* DATA PROVIDED:
-.-.-

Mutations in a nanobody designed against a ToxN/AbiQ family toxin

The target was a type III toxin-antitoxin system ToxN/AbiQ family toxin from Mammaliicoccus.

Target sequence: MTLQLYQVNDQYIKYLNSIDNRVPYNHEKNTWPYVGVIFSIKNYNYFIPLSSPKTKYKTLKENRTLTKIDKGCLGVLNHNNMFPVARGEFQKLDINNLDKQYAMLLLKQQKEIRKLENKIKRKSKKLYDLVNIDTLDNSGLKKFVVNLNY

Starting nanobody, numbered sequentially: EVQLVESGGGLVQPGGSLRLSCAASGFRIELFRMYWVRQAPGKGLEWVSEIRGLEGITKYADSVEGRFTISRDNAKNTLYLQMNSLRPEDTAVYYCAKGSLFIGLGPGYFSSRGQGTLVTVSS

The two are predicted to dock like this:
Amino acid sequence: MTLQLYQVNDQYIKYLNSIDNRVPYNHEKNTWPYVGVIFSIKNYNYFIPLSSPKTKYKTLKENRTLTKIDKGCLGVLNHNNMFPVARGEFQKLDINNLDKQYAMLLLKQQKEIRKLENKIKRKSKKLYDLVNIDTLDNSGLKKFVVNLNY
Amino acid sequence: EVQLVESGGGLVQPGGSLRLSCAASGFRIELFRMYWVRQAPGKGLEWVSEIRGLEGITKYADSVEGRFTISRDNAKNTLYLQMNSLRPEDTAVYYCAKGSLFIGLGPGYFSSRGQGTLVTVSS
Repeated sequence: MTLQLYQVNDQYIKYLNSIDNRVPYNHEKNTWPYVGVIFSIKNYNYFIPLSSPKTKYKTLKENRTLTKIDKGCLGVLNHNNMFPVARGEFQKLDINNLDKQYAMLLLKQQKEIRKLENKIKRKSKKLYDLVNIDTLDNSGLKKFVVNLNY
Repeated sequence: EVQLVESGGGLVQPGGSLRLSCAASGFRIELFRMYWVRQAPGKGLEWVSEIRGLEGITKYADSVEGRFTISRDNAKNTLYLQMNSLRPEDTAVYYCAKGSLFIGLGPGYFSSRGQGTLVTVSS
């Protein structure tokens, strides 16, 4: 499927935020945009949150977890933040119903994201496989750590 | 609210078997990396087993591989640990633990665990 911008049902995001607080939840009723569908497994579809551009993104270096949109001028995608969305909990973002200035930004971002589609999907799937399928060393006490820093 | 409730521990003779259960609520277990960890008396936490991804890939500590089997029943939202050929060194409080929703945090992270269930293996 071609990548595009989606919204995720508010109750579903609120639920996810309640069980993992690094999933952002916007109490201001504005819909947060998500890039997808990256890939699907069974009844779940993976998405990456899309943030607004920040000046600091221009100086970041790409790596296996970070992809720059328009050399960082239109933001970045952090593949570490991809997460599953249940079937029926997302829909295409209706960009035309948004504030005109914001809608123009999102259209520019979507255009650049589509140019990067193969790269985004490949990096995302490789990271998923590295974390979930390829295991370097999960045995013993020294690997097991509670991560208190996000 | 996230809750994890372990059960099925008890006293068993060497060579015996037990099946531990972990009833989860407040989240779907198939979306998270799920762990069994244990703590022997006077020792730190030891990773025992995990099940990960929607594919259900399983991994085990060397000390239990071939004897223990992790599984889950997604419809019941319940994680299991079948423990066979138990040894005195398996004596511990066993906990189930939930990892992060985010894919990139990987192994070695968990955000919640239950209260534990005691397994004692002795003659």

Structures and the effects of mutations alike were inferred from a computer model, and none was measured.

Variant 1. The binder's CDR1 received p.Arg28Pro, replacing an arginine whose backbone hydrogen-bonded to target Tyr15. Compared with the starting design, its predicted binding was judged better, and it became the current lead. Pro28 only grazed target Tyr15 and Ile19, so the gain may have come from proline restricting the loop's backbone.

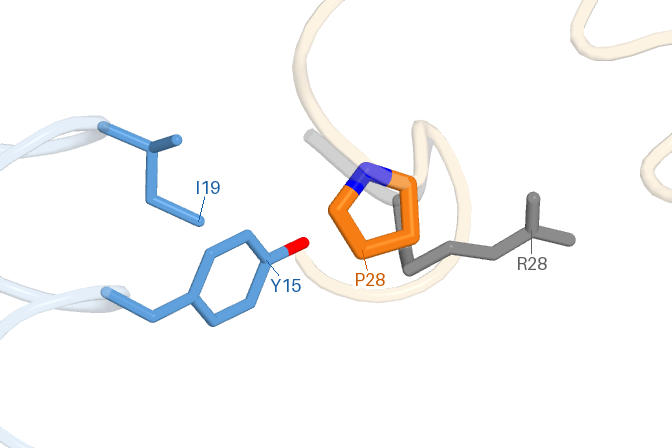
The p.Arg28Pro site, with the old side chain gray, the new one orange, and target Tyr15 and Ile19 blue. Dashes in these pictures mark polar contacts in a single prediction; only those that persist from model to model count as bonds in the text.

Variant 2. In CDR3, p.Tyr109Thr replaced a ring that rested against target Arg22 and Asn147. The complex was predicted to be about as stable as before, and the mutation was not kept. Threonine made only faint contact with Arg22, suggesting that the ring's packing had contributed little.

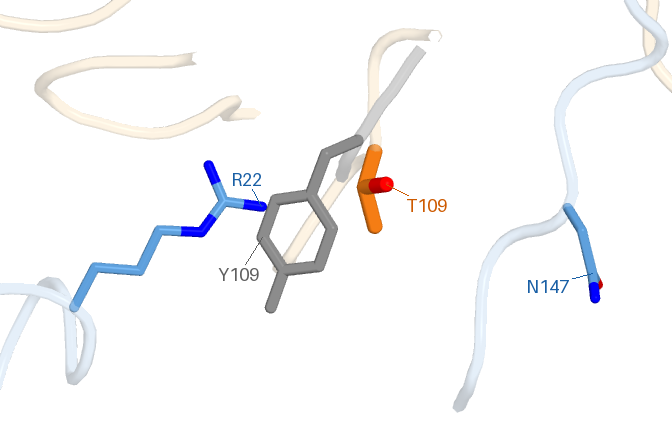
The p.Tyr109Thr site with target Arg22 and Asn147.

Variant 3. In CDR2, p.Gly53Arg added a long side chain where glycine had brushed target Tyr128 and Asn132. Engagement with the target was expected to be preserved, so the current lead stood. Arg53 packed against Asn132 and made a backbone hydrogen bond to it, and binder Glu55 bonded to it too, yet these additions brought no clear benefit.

-.-.-

* EXERCISE OBJECTIVE: Set down every entry above exactly as written. Leave out all pictures.

* REPLY:
Mutations in a nanobody designed against a ToxN/AbiQ family toxin

The target was a type III toxin-antitoxin system ToxN/AbiQ family toxin from Mammaliicoccus.

Target sequence: MTLQLYQVNDQYIKYLNSIDNRVPYNHEKNTWPYVGVIFSIKNYNYFIPLSSPKTKYKTLKENRTLTKIDKGCLGVLNHNNMFPVARGEFQKLDINNLDKQYAMLLLKQQKEIRKLENKIKRKSKKLYDLVNIDTLDNSGLKKFVVNLNY

Starting nanobody, numbered sequentially: EVQLVESGGGLVQPGGSLRLSCAASGFRIELFRMYWVRQAPGKGLEWVSEIRGLEGITKYADSVEGRFTISRDNAKNTLYLQMNSLRPEDTAVYYCAKGSLFIGLGPGYFSSRGQGTLVTVSS

The two are predicted to dock like this:
Amino acid sequence: MTLQLYQVNDQYIKYLNSIDNRVPYNHEKNTWPYVGVIFSIKNYNYFIPLSSPKTKYKTLKENRTLTKIDKGCLGVLNHNNMFPVARGEFQKLDINNLDKQYAMLLLKQQKEIRKLENKIKRKSKKLYDLVNIDTLDNSGLKKFVVNLNY
Amino acid sequence: EVQLVESGGGLVQPGGSLRLSCAASGFRIELFRMYWVRQAPGKGLEWVSEIRGLEGITKYADSVEGRFTISRDNAKNTLYLQMNSLRPEDTAVYYCAKGSLFIGLGPGYFSSRGQGTLVTVSS
Repeated sequence: MTLQLYQVNDQYIKYLNSIDNRVPYNHEKNTWPYVGVIFSIKNYNYFIPLSSPKTKYKTLKENRTLTKIDKGCLGVLNHNNMFPVARGEFQKLDINNLDKQYAMLLLKQQKEIRKLENKIKRKSKKLYDLVNIDTLDNSGLKKFVVNLNY
Repeated sequence: EVQLVESGGGLVQPGGSLRLSCAASGFRIELFRMYWVRQAPGKGLEWVSEIRGLEGITKYADSVEGRFTISRDNAKNTLYLQMNSLRPEDTAVYYCAKGSLFIGLGPGYFSSRGQGTLVTVSS
């Protein structure tokens, strides 16, 4: 499927935020945009949150977890933040119903994201496989750590 | 609210078997990396087993591989640990633990665990 911008049902995001607080939840009723569908497994579809551009993104270096949109001028995608969305909990973002200035930004971002589609999907799937399928060393006490820093 | 409730521990003779259960609520277990960890008396936490991804890939500590089997029943939202050929060194409080929703945090992270269930293996 071609990548595009989606919204995720508010109750579903609120639920996810309640069980993992690094999933952002916007109490201001504005819909947060998500890039997808990256890939699907069974009844779940993976998405990456899309943030607004920040000046600091221009100086970041790409790596296996970070992809720059328009050399960082239109933001970045952090593949570490991809997460599953249940079937029926997302829909295409209706960009035309948004504030005109914001809608123009999102259209520019979507255009650049589509140019990067193969790269985004490949990096995302490789990271998923590295974390979930390829295991370097999960045995013993020294690997097991509670991560208190996000 | 996230809750994890372990059960099925008890006293068993060497060579015996037990099946531990972990009833989860407040989240779907198939979306998270799920762990069994244990703590022997006077020792730190030891990773025992995990099940990960929607594919259900399983991994085990060397000390239990071939004897223990992790599984889950997604419809019941319940994680299991079948423990066979138990040894005195398996004596511990066993906990189930939930990892992060985010894919990139990987192994070695968990955000919640239950209260534990005691397994004692002795003659």

Structures and the effects of mutations alike were inferred from a computer model, and none was measured.

Variant 1. The binder's CDR1 received p.Arg28Pro, replacing an arginine whose backbone hydrogen-bonded to target Tyr15. Compared with the starting design, its predicted binding was judged better, and it became the current lead. Pro28 only grazed target Tyr15 and Ile19, so the gain may have come from proline restricting the loop's backbone.

The p.Arg28Pro site, with the old side chain gray, the new one orange, and target Tyr15 and Ile19 blue. Dashes in these pictures mark polar contacts in a single prediction; only those that persist from model to model count as bonds in the text.

Variant 2. In CDR3, p.Tyr109Thr replaced a ring that rested against target Arg22 and Asn147. The complex was predicted to be about as stable as before, and the mutation was not kept. Threonine made only faint contact with Arg22, suggesting that the ring's packing had contributed little.

The p.Tyr109Thr site with target Arg22 and Asn147.

Variant 3. In CDR2, p.Gly53Arg added a long side chain where glycine had brushed target Tyr128 and Asn132. Engagement with the target was expected to be preserved, so the current lead stood. Arg53 packed against Asn132 and made a backbone hydrogen bond to it, and binder Glu55 bonded to it too, yet these additions brought no clear benefit.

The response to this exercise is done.